WORK TO BE COMPLETED
Once you find the line containing "Serine in place of Gly30, with" in the data below, copy it and each following line exactly, up to and including the line containing "## Mutant 2: Phe33", and nothing else.

Saved data entries
# # # # #
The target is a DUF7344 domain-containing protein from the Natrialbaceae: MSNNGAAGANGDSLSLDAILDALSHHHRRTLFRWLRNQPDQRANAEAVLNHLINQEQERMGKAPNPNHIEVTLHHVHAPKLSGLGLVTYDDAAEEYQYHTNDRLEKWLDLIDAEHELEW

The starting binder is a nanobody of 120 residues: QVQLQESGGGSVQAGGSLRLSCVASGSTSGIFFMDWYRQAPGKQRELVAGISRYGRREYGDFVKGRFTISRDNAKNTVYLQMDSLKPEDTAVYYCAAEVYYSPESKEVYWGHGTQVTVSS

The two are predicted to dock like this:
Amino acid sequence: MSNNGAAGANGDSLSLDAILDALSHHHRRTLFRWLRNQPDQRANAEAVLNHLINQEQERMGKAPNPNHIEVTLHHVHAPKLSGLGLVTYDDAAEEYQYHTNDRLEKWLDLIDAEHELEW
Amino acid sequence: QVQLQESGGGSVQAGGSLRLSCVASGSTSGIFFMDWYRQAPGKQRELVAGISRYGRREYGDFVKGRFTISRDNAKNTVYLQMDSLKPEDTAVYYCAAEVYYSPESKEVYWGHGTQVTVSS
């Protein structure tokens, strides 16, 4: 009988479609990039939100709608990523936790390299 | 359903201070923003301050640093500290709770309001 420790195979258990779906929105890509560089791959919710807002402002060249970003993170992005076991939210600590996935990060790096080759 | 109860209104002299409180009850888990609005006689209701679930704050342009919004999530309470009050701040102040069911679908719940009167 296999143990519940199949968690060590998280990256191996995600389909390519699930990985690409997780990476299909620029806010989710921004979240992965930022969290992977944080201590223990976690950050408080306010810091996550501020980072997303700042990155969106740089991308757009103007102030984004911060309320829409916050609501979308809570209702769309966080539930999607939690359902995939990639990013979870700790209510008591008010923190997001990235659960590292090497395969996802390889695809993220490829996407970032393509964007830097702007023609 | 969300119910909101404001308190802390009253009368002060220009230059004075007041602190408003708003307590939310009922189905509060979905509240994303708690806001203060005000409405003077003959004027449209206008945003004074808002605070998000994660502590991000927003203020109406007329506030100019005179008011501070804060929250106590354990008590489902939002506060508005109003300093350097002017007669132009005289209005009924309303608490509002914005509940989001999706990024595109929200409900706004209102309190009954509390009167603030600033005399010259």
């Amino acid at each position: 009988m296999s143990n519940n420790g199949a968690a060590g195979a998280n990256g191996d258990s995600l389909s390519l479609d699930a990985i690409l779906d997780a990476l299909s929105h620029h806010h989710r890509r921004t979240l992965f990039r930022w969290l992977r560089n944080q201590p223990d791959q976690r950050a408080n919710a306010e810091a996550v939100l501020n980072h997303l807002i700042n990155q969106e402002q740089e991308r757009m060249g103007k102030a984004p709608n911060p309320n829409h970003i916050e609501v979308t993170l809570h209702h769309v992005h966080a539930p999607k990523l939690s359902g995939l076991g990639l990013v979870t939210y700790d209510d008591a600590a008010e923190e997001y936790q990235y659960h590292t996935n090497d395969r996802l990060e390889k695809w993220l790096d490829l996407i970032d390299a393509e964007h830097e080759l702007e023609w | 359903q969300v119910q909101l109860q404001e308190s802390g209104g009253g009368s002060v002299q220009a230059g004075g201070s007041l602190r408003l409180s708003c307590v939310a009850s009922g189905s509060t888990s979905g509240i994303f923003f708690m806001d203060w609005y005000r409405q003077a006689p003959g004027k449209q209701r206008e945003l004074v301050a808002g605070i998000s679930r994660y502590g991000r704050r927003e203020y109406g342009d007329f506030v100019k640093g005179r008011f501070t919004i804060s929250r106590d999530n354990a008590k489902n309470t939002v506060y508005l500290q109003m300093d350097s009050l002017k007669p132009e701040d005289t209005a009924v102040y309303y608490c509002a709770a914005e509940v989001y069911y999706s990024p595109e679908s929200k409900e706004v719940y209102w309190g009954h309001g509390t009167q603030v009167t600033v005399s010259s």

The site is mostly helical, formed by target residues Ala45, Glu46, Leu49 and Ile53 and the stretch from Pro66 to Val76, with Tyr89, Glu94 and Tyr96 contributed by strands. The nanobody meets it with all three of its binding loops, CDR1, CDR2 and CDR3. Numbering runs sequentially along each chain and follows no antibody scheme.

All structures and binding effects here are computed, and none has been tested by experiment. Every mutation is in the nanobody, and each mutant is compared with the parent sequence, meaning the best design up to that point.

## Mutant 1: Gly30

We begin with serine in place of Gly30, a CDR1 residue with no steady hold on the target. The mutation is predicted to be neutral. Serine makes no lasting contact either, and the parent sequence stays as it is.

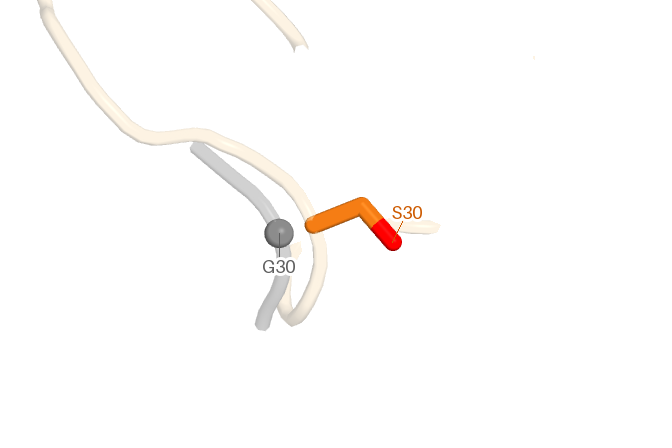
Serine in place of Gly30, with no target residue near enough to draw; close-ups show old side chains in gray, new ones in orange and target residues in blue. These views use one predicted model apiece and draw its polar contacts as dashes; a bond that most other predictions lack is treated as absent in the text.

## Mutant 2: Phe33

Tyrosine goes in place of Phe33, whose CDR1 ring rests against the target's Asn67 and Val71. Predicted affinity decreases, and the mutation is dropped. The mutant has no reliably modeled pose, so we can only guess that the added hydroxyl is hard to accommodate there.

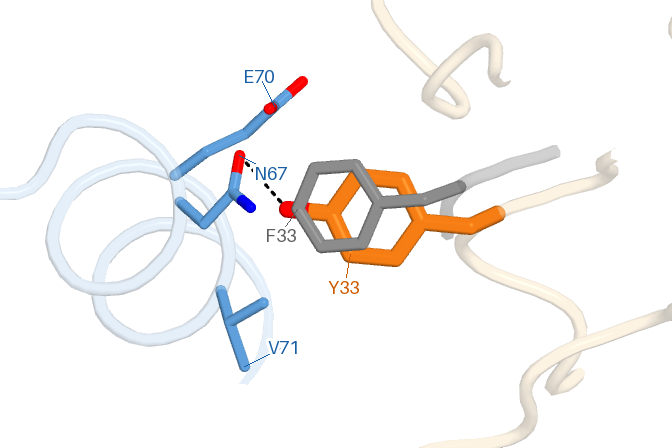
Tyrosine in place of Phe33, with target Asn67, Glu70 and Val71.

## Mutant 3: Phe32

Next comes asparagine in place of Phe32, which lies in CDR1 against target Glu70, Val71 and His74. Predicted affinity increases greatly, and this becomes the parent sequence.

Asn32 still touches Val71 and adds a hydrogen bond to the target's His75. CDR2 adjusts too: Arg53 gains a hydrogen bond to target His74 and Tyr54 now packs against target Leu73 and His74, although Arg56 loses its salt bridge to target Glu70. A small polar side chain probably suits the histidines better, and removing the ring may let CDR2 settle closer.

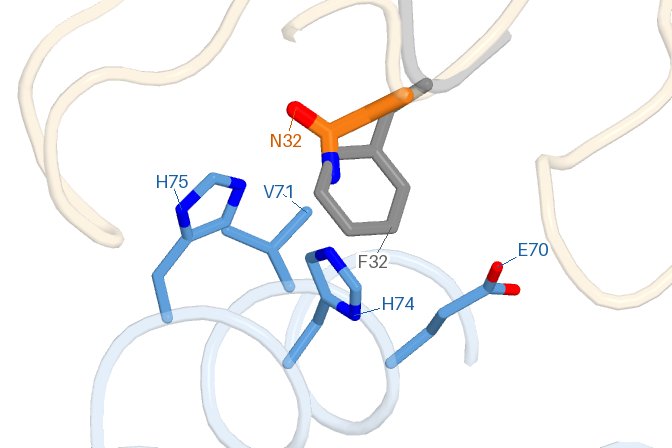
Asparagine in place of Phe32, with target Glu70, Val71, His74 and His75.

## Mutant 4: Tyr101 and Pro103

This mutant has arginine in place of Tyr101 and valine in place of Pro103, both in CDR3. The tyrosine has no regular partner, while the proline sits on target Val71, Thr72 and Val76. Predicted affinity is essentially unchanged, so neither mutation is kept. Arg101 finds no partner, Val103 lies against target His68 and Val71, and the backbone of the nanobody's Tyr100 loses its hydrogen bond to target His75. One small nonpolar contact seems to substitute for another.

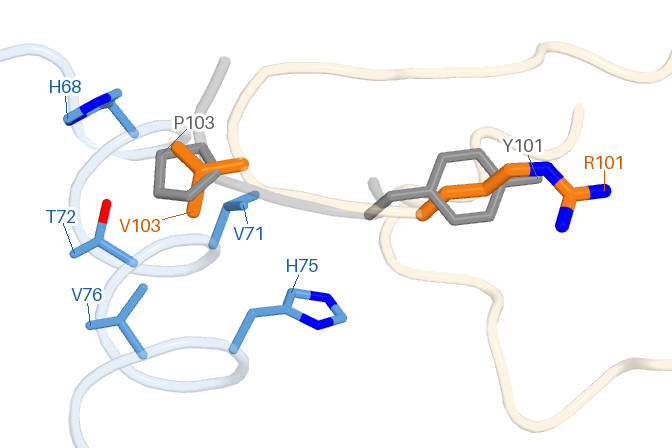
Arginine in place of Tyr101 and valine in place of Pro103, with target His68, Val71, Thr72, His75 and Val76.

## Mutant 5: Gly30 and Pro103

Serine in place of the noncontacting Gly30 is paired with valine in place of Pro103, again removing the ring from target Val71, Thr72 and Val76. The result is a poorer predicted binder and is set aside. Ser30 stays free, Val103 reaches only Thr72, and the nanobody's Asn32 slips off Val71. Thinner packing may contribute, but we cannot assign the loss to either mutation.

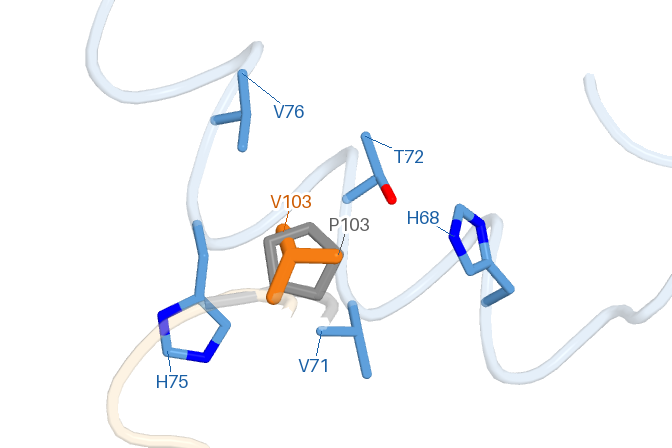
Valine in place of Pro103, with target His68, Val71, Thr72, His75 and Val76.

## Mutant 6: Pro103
# # # # #
TASK RESULT
Serine in place of Gly30, with no target residue near enough to draw; close-ups show old side chains in gray, new ones in orange and target residues in blue. These views use one predicted model apiece and draw its polar contacts as dashes; a bond that most other predictions lack is treated as absent in the text.

## Mutant 2: Phe33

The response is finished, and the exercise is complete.